## Specifying Solvers?

In parsing, (non-dependent) type systems, and semantics, we have made remarkable progress in specification. In the first two areas, we have reference processing models and reference specification languages that tell us, definitively, whether a program is admissible or not. That is: they are definitive both positively and negatively. In the last, we have definitive specification provided the program is well-formed and well-typed.

The situation seems less clear for solvers. We appear to have reference models for how a solver operates, and reference languages for specifying what a solver may do (that is: the legal operations) but no way of specifying what the solver must do, nor the conditions under which convergence with a solution (or at least certain types of convergence) are guaranteed.

One consequence of this is that the specification of languages that rely on general-purpose solvers is necessarily reduced to "the implementation is the definition", and in some cases this leaves us in a state where the admissibility of a program may depend on the details of a particular solver implementation or even the performance of the CPU on which the compile occurs.

I see no problem with stronger vs weaker compilers. My concern here is to ensure that there exists a precise specification of the language that all correct implementations must accept in order to be conforming implementations.

Is there work or progress along these lines that I should look at?

## Comment viewing options

### Proof checking vs. finding

I can't answer the question, but I have a few thoughts:

1) Usually it is easy to check solutions, so where the complexity of finding a solution is an issue, it makes sense to me to offer/require some mechanism to say "Here is the solution, check it" as a kind of a footnote. For complex problems, the difference between checking and finding may be the difference be tractable and intractable.

2) Usually it is possible to enumerate proofs and partially order them by length, so easy to require automated finding of "short" proofs.
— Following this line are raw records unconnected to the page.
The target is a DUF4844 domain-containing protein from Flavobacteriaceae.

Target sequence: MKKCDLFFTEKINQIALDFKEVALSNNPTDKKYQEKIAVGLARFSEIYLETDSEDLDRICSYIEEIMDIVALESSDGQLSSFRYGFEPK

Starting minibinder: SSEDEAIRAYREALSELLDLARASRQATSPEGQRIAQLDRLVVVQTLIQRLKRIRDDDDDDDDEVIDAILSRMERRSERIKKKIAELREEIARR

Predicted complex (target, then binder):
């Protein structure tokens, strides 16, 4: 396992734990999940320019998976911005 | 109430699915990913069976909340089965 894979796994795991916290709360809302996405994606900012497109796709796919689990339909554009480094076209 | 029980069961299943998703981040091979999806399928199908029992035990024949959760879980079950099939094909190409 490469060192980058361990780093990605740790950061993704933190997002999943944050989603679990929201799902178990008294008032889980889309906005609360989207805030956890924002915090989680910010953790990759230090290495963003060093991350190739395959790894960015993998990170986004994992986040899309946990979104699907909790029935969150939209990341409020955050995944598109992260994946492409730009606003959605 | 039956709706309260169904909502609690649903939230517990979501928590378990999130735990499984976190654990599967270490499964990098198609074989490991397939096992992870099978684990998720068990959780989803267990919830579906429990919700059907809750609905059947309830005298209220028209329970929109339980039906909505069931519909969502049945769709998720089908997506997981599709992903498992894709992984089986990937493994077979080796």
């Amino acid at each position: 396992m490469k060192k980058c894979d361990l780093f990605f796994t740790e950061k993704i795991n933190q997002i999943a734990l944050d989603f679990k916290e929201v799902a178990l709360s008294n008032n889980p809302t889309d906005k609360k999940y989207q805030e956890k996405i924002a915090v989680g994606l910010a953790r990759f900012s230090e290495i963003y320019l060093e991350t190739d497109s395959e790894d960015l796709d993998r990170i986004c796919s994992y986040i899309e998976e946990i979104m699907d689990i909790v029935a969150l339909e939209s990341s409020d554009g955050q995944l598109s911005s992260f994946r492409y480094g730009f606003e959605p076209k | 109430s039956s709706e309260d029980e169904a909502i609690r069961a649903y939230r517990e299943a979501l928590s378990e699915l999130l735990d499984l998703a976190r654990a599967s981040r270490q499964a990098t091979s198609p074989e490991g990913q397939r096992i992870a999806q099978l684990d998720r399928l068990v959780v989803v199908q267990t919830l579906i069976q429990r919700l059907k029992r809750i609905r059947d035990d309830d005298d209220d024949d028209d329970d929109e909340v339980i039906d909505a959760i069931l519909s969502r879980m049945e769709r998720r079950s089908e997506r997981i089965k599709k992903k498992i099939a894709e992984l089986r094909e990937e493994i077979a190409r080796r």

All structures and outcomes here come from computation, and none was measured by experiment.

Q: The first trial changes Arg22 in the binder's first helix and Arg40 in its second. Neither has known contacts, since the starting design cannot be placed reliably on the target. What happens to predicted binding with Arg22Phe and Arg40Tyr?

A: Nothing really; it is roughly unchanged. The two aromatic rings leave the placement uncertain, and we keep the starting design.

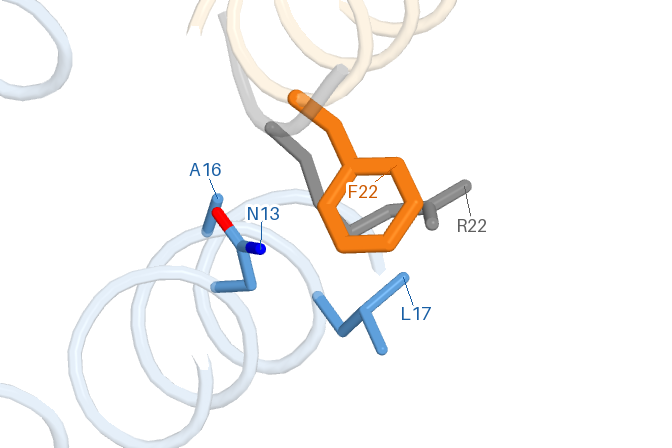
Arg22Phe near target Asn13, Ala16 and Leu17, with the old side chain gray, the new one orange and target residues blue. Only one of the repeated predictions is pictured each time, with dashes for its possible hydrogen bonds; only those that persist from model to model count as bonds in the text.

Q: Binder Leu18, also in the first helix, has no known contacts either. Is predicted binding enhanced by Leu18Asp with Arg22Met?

It might be friendly in some contexts to allow the user to parameterize some aspects of the partial ordering.

### Checking vs finding...

... is exactly the difference between P and NP.

And, in passing, enumerating proofs is not a very good strategy, since there are just so many of them. In addition, some problems/theorems are known not to have short proofs (See, for example, the lower bounds on resolution proofs of the pigeonhole principle here).

### Clarifications

Yes, I am well aware that checking vs. finding is the difference between P and NP for SAT and related problems (hence my use of "tractable" vs. "intractable"). However, the problems Shap has in mind may be either more or less complicated to solve than SAT and may not even be logic (e.g. linear programming, constraint logics, higher order logics, etc.). In most cases, it will still be relatively easy to check a solution or proof, even if it is intractable to find one. Also, "solver" is often used for problems with a short solution that is an existence proof for an existential claim, but there are other types of formula to check in compiling - e.g. figuring out whether a switch statement covers all possible cases corresponds to proving a universal (for every x, x is one of these cases) claim.

Re: Enumerating - shap did not give us the information about whether he was even thinking about a logically complete language (or something like Coq/HOL/PVS that is based on a higher order logic and lacking completeness). Still, it will be true for most any setup with a given set of proof primitives that the set of proofs of length less than some given integer N is a finite number. So one general way to specify how *relatively* easy a proof is in some given language is to specify that there is a proof is less than some given fixed length. My additional comment about ordering the enumeration was not a suggestion about how to implement a solver - that would have been absurd since we don't even know what logic we are talking about! The idea was rather that a programmer/user might know/guess a more direct way to a given proof solution than what would be taken by a theorem prover not knowing anything but the general problem class - e.g. for a concrete example, think of one implementation of given function in pure prolog being more efficient (perhaps only probabilistically) than another that implements the same logical function because it uses a better ordering of the search space. In other words, the user could given tactical hints to the proof search that would help proofs, where they exist, be found more quickly.

### P vs. NP

Finding a proof of an arbitrary program property is not NP. There's no bound on how long it could take, and whether a given proposition is provable at all is undecidable.

### whether a given proposition

whether a given proposition is provable at all is undecidable.

Could you expand on this? Isn't this dependent on the logic being used? For example I cannot conceive of a valid haskell type that cannot be implemented. Even by something such as
 K m n = n 

Thinking of the type as the proposition and implementation as a proof it seems to me that the ability to construct the proposition alone means it is provable in some sense, although not necessarily a useful one.

### Depends on the logic

Yes, I was a little cryptic. If you fix a proposition and vary the program considered over all Turing Machines, then as Z-Bo said, Rice's theorem applies. If you fix a program and vary the propositions you're considering, then the space of propositions you consider affects complexity.